In this context, the user friendliness of medical devices should also be a key component in clinical studies. It would be interesting to investigate whether the placement of a single sensor for monitoring influences provider stress and the time required for monitoring as well as the time required for obtaining valid vital parameter measurements. One key component of the PPG sensor is its wireless design, as the use of wireless monitoring devices is of growing scientific interest in neonatology and pediatrics and may be beneficial for clinicians as wires can lead to sensor detachment and difficulties while providing patient care, especially when repositioning the patient. However, literature suggests that there is still a need for high quality research to ensure safe and appropriate clinical use.10 Notwithstanding potential benefits of a wireless forehead sensor, it should still be considered, that during the trial, five patients had to be excluded because removal of the forehead sensor was necessary for resuscitative measures or other interventions not further described in the original article.6 An important aspect in the feasibility of vital parameter monitoring with a forehead sensor is its application during newborn life support, especially the compatibility or simultaneous use with respiratory devices such as continuous positive airway pressure masks, which should be explored in future trials.
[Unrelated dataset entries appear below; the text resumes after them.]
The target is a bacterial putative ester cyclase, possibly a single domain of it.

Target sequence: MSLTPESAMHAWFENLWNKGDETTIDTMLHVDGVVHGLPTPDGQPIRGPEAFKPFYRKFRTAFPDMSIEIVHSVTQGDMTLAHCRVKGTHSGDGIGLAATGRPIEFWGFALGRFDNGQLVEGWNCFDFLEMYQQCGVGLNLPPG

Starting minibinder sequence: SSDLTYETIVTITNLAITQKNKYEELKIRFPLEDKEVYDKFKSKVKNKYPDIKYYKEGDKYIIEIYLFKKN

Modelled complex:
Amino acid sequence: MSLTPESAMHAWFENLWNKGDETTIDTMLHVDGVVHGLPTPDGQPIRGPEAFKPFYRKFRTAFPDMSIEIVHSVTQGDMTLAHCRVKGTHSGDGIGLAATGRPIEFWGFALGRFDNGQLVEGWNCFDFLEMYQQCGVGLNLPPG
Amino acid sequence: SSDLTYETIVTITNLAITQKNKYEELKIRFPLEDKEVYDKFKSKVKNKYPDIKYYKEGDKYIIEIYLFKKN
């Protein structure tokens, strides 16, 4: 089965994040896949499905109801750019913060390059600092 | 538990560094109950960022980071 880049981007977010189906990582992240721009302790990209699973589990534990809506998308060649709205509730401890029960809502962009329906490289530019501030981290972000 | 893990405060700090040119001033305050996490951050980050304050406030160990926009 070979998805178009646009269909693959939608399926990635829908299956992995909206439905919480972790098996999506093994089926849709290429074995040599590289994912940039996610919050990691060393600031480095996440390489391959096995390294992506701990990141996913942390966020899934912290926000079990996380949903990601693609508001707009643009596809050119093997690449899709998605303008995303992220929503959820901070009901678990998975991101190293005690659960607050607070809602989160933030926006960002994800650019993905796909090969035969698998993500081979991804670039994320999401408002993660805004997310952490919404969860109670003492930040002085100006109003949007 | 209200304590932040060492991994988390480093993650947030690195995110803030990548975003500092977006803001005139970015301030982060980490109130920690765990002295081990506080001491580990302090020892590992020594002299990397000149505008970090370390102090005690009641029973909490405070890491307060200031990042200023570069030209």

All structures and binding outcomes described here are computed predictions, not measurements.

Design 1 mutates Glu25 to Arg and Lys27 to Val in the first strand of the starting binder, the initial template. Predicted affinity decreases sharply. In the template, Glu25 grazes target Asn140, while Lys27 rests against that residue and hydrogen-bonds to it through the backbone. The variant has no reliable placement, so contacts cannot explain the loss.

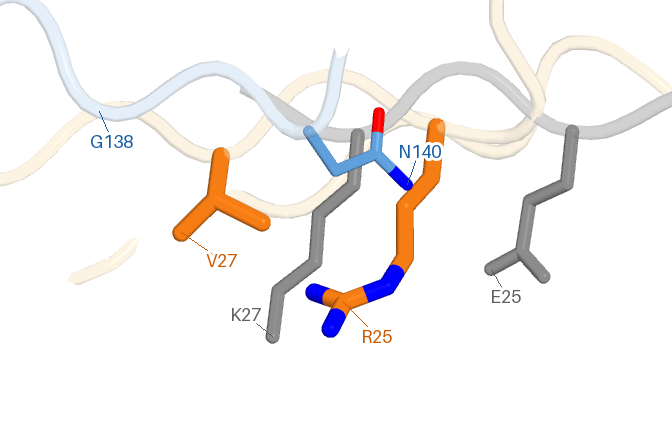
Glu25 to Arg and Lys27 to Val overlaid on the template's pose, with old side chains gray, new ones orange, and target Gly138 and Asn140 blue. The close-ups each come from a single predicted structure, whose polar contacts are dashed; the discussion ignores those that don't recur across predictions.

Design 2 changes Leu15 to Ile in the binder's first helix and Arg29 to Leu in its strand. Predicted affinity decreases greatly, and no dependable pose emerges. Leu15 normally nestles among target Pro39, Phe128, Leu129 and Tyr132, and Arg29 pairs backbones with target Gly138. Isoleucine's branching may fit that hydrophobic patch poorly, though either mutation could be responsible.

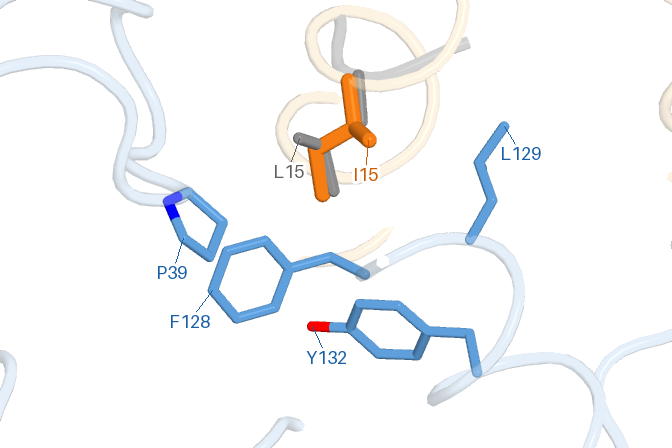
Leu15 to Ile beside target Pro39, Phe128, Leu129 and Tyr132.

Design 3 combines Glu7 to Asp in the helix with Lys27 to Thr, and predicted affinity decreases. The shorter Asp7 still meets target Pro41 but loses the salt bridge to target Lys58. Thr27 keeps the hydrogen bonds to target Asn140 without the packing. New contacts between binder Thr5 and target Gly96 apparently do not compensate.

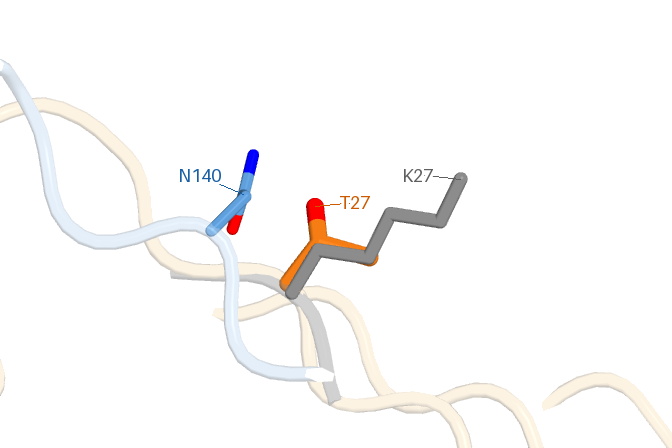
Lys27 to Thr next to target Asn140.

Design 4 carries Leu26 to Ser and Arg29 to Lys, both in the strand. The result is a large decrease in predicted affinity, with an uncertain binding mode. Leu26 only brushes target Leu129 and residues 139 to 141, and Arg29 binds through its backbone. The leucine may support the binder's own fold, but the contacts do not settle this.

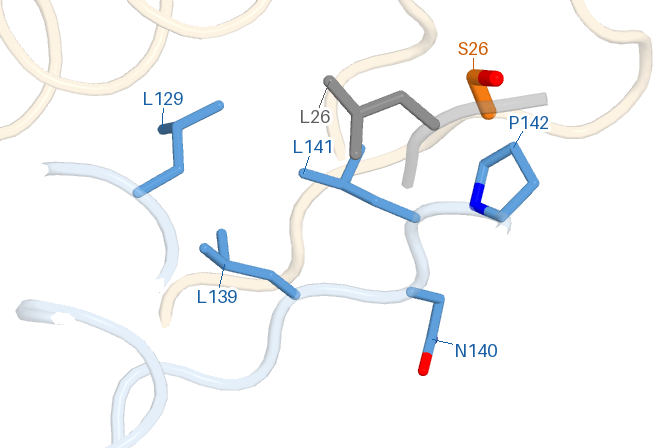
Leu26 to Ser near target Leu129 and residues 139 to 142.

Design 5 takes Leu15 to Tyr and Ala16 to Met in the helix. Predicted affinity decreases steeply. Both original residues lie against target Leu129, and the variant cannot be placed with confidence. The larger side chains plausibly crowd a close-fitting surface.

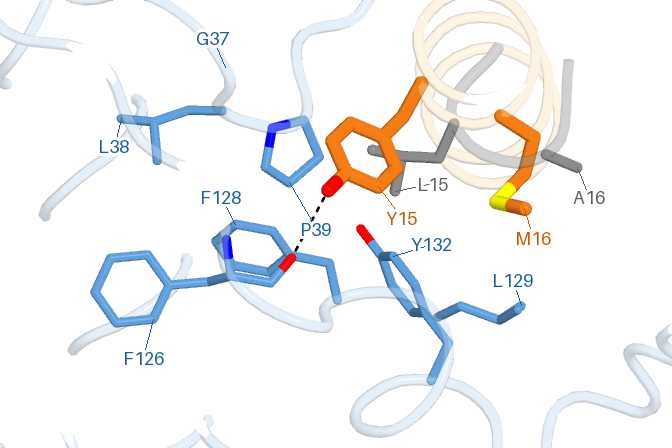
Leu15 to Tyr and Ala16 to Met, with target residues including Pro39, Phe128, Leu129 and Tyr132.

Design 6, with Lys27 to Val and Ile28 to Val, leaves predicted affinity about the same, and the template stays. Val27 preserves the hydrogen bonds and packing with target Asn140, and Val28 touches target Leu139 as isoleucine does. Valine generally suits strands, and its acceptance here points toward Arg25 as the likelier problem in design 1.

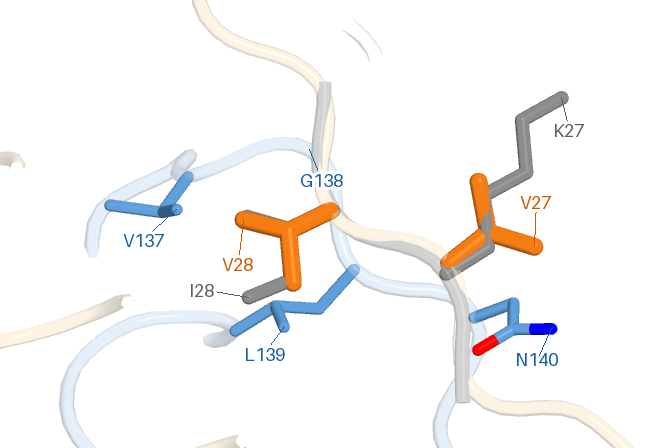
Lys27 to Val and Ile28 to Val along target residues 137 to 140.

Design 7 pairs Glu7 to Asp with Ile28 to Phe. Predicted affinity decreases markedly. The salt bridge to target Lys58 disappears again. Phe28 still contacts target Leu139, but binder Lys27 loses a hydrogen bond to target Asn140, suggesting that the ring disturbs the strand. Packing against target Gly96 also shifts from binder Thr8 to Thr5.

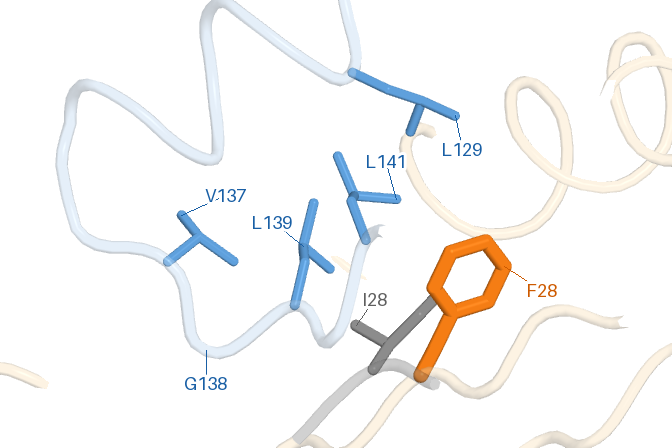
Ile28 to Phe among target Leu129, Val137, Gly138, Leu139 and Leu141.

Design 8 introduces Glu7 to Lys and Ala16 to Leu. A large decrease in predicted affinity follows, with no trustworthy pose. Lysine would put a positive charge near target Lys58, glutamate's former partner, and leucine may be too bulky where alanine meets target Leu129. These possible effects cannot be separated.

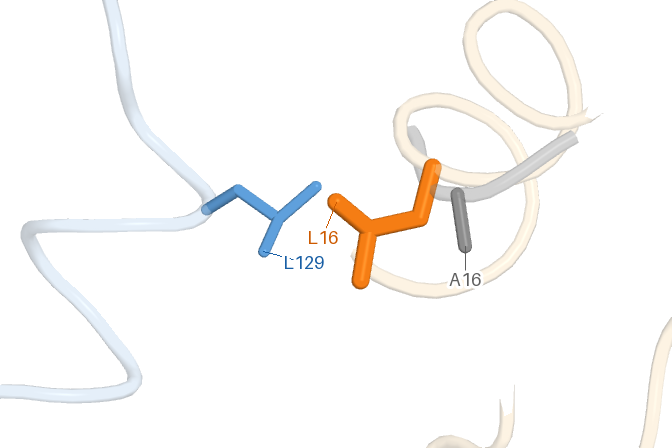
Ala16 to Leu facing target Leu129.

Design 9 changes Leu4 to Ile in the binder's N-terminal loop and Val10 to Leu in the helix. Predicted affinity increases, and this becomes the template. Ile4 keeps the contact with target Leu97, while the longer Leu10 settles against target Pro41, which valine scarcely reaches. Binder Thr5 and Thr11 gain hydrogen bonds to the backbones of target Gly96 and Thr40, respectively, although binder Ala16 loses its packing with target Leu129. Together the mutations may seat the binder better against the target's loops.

Finally, the broader clinical implications of using forehead sensors, such as their impact on clinical decision-making, health care provider stress and neonatal outcomes, should be investigated. Evaluating whether the faster and more reliable measurement of HR and SpO2 using forehead sensors could improve response times or reduce intervention rates, would provide valuable insights into their potential role within neonatal care. Despite the limitations of the trial, which are described in the original article, such as a relatively low sample only consisting of healthy term newborns, these results suggest the potential of forehead PPG sensors to provide a deeper insight into the transition from fetal to neonatal life. Investigating this transition could bring us one step closer to providing high-quality and effective newborn care and support.